Extracted data ->

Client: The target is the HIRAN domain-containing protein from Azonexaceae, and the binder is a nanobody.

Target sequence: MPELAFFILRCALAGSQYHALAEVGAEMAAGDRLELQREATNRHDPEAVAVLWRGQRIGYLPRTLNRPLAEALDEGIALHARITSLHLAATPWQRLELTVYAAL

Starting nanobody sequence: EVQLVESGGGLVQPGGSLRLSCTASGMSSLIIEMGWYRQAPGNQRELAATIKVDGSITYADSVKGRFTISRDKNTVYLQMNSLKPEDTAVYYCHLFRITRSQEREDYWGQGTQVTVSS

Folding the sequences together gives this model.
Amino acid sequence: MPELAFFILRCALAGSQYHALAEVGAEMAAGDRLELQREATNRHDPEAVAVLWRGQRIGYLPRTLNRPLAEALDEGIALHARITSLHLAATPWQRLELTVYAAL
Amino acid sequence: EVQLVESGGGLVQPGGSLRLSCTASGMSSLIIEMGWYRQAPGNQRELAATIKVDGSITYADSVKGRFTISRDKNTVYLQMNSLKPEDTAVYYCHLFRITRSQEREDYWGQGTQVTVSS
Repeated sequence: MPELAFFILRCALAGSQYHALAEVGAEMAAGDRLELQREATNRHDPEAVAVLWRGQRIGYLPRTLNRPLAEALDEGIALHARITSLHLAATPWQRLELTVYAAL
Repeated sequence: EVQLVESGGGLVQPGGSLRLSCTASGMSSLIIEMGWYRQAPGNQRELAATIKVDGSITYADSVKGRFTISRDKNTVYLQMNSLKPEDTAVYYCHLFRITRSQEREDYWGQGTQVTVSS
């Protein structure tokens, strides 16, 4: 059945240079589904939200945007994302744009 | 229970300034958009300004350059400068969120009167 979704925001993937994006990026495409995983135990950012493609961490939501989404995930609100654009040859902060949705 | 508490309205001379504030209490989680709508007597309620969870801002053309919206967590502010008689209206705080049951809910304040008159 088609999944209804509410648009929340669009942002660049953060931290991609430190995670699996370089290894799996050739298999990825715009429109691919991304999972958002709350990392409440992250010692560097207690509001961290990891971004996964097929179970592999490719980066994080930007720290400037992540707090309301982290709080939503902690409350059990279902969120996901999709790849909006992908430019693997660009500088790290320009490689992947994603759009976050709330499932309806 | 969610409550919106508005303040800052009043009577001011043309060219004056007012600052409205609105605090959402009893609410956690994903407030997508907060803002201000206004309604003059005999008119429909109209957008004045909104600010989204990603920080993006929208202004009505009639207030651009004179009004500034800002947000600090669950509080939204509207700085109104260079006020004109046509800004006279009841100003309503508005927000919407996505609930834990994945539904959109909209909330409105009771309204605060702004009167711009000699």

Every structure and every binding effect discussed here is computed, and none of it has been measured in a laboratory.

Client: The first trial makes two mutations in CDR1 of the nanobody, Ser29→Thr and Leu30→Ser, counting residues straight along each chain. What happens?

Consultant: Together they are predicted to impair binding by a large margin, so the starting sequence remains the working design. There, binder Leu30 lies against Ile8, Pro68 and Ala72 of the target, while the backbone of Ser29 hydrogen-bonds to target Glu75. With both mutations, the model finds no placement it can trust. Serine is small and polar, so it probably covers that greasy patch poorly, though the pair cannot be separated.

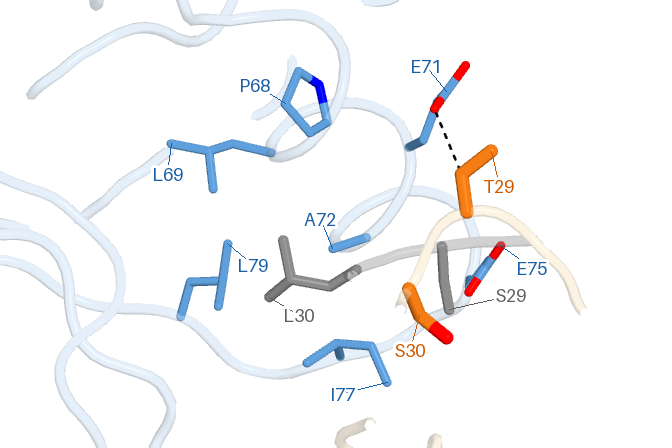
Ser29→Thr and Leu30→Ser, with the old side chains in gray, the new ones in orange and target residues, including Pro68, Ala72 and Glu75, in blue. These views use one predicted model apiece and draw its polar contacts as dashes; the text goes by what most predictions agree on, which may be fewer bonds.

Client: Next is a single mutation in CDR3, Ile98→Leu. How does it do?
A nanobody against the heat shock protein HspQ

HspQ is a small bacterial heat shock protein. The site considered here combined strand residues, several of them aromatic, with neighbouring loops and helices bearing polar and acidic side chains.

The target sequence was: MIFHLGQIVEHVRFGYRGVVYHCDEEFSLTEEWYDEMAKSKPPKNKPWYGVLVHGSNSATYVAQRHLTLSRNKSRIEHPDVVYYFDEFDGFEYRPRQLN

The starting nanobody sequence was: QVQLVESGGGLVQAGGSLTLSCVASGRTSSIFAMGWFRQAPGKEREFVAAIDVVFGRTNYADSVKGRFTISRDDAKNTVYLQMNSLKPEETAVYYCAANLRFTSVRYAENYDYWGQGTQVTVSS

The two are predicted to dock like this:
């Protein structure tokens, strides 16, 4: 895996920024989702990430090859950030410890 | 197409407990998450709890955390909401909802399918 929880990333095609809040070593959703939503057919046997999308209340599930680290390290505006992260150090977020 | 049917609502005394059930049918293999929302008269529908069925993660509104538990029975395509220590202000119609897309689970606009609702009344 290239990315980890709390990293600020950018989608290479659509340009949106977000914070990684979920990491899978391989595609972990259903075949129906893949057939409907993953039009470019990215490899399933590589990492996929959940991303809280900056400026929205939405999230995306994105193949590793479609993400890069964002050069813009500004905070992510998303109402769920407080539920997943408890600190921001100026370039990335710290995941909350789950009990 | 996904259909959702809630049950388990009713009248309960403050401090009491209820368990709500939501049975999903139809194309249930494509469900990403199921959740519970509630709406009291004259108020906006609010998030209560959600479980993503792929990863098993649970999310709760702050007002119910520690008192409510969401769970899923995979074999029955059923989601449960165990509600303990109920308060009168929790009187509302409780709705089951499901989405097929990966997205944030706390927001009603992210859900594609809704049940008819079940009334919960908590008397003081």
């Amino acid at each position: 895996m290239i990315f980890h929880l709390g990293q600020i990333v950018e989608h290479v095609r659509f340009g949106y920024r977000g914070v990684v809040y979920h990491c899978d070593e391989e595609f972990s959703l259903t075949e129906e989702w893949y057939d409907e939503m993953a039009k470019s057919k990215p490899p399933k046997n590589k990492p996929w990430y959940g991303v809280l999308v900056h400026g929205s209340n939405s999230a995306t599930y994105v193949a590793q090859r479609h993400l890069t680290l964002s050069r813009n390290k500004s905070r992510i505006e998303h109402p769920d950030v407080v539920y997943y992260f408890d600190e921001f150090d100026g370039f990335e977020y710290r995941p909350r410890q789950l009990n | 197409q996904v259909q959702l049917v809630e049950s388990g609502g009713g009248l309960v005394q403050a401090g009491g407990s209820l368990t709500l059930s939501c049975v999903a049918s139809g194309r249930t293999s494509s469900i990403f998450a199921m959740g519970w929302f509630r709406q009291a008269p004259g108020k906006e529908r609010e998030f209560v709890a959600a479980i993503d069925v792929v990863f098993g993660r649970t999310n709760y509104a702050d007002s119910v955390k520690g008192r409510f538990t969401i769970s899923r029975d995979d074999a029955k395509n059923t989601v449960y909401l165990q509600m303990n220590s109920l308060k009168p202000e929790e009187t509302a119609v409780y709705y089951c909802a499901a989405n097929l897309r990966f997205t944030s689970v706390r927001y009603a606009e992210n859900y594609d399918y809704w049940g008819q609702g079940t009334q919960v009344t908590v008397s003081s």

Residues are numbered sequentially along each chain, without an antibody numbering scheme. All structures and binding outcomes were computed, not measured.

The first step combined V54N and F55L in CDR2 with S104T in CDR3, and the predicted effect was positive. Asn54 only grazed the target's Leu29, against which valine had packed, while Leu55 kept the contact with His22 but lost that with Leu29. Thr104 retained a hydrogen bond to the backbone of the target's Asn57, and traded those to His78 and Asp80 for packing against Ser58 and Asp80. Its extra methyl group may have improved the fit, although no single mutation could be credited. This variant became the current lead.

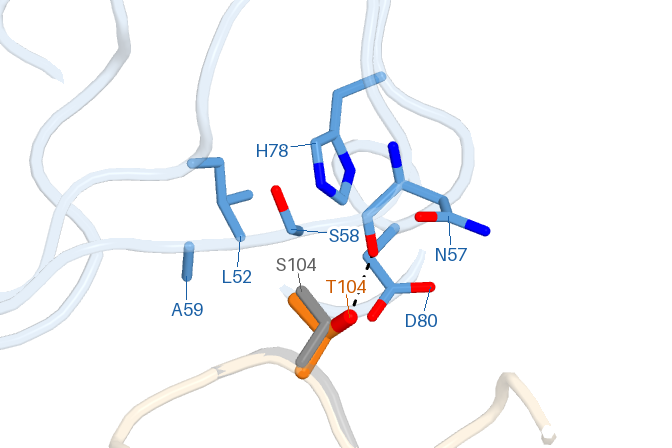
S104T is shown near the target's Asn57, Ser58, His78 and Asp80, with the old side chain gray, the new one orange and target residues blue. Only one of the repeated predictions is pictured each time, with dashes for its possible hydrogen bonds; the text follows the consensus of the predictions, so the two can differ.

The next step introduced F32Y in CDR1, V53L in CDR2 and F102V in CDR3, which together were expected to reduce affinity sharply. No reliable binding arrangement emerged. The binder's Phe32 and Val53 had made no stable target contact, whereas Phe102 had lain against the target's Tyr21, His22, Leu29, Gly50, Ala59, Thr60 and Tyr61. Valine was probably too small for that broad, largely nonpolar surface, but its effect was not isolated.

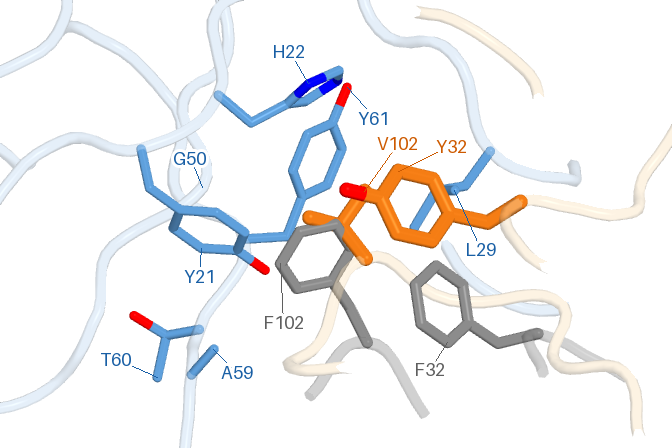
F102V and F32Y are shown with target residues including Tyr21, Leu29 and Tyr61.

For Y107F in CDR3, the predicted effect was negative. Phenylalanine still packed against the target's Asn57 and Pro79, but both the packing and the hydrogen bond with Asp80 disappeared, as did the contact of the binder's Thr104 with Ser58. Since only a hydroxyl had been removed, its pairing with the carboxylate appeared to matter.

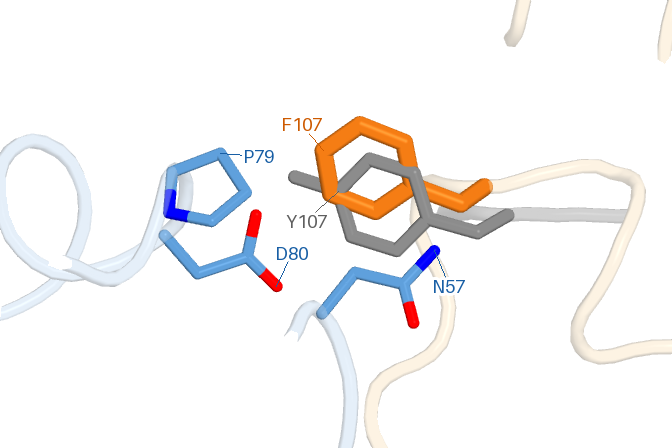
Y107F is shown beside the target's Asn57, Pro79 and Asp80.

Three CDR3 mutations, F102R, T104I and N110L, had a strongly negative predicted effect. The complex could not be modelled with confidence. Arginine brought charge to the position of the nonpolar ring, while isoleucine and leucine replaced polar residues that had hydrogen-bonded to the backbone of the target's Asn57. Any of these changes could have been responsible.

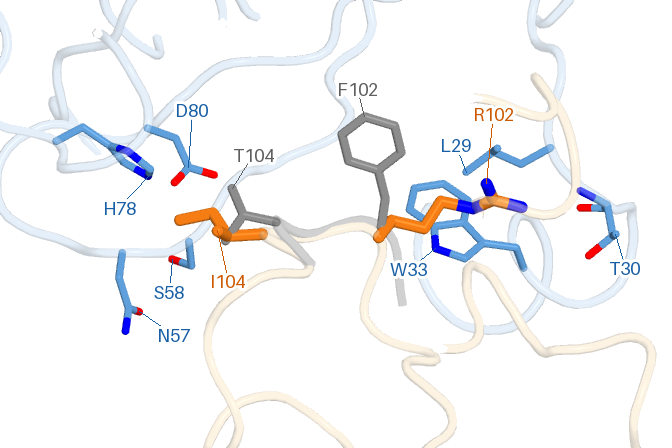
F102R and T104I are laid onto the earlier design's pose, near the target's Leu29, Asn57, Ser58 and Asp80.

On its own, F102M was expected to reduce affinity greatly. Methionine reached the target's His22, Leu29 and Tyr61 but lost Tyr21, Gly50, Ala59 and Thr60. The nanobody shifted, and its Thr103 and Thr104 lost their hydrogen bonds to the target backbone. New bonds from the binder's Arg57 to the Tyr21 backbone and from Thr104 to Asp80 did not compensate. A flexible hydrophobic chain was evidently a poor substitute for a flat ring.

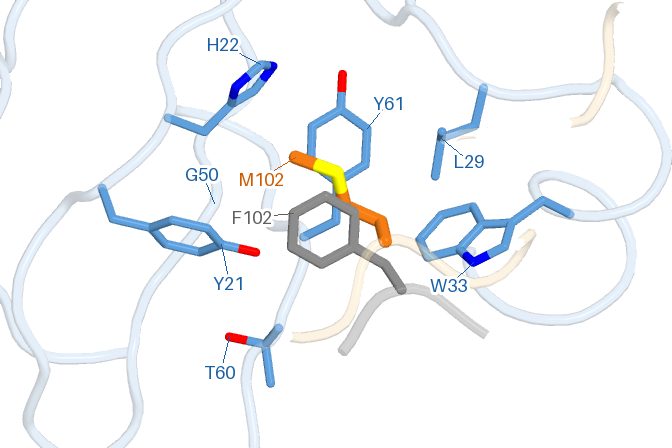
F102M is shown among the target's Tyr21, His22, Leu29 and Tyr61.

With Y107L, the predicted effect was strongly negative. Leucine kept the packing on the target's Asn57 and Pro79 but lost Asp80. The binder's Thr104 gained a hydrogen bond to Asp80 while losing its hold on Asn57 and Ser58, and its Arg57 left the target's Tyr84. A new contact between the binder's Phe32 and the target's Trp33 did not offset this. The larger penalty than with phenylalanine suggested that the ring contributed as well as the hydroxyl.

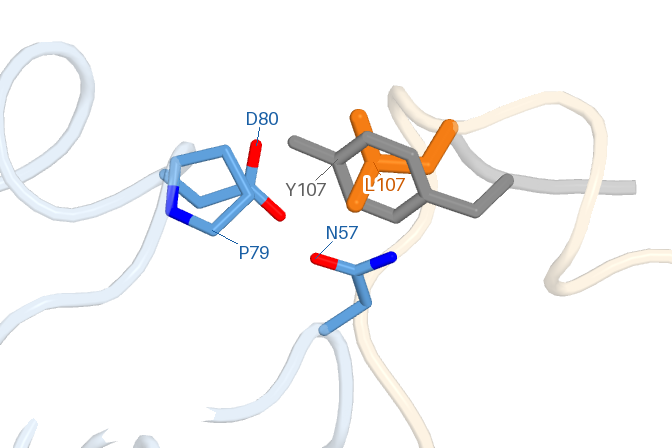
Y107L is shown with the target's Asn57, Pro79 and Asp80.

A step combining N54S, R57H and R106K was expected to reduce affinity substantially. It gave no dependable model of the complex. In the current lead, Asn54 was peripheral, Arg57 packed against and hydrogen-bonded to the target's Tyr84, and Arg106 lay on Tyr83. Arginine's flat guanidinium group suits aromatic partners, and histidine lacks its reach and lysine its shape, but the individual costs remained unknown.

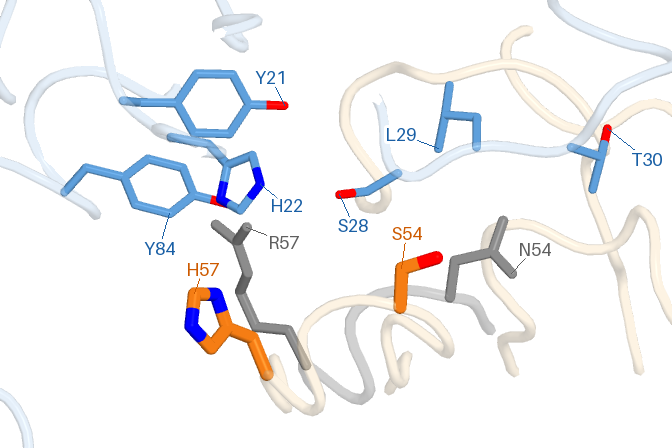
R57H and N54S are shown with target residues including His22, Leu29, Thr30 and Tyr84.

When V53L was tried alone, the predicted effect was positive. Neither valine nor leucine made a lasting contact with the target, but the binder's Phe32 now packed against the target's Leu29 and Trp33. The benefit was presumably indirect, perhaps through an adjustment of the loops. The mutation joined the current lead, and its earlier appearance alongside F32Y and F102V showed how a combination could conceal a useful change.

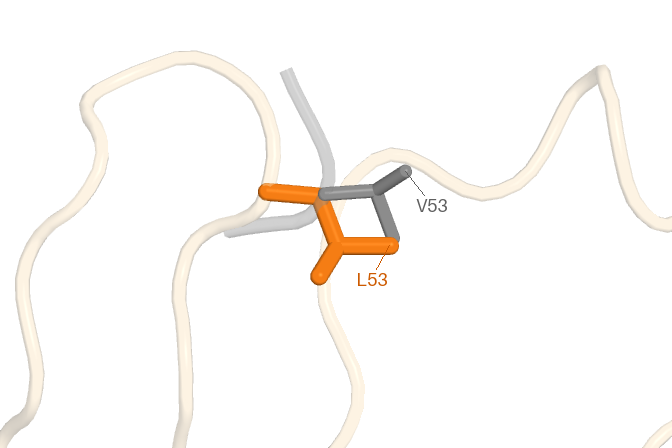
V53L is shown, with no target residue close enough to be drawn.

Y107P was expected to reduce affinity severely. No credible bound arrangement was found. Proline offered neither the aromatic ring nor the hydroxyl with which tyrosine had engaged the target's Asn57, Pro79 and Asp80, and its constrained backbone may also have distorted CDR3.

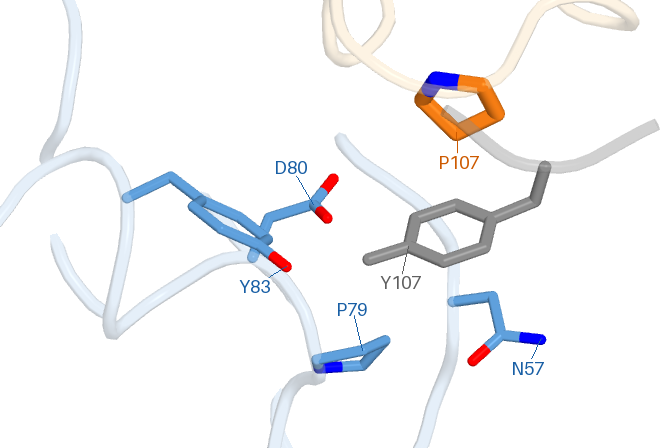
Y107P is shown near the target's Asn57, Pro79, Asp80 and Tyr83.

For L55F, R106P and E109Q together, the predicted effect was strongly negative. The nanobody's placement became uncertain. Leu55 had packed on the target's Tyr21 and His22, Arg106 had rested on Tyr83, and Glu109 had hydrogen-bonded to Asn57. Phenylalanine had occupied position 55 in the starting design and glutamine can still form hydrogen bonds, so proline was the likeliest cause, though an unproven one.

Your task ->
The required output is the stretch of entries above from the line containing "The target sequence" through the line containing "The two are", reproduced exactly.

Exercise answer ->
The target sequence was: MIFHLGQIVEHVRFGYRGVVYHCDEEFSLTEEWYDEMAKSKPPKNKPWYGVLVHGSNSATYVAQRHLTLSRNKSRIEHPDVVYYFDEFDGFEYRPRQLN

The starting nanobody sequence was: QVQLVESGGGLVQAGGSLTLSCVASGRTSSIFAMGWFRQAPGKEREFVAAIDVVFGRTNYADSVKGRFTISRDDAKNTVYLQMNSLKPEETAVYYCAANLRFTSVRYAENYDYWGQGTQVTVSS

The two are predicted to dock like this:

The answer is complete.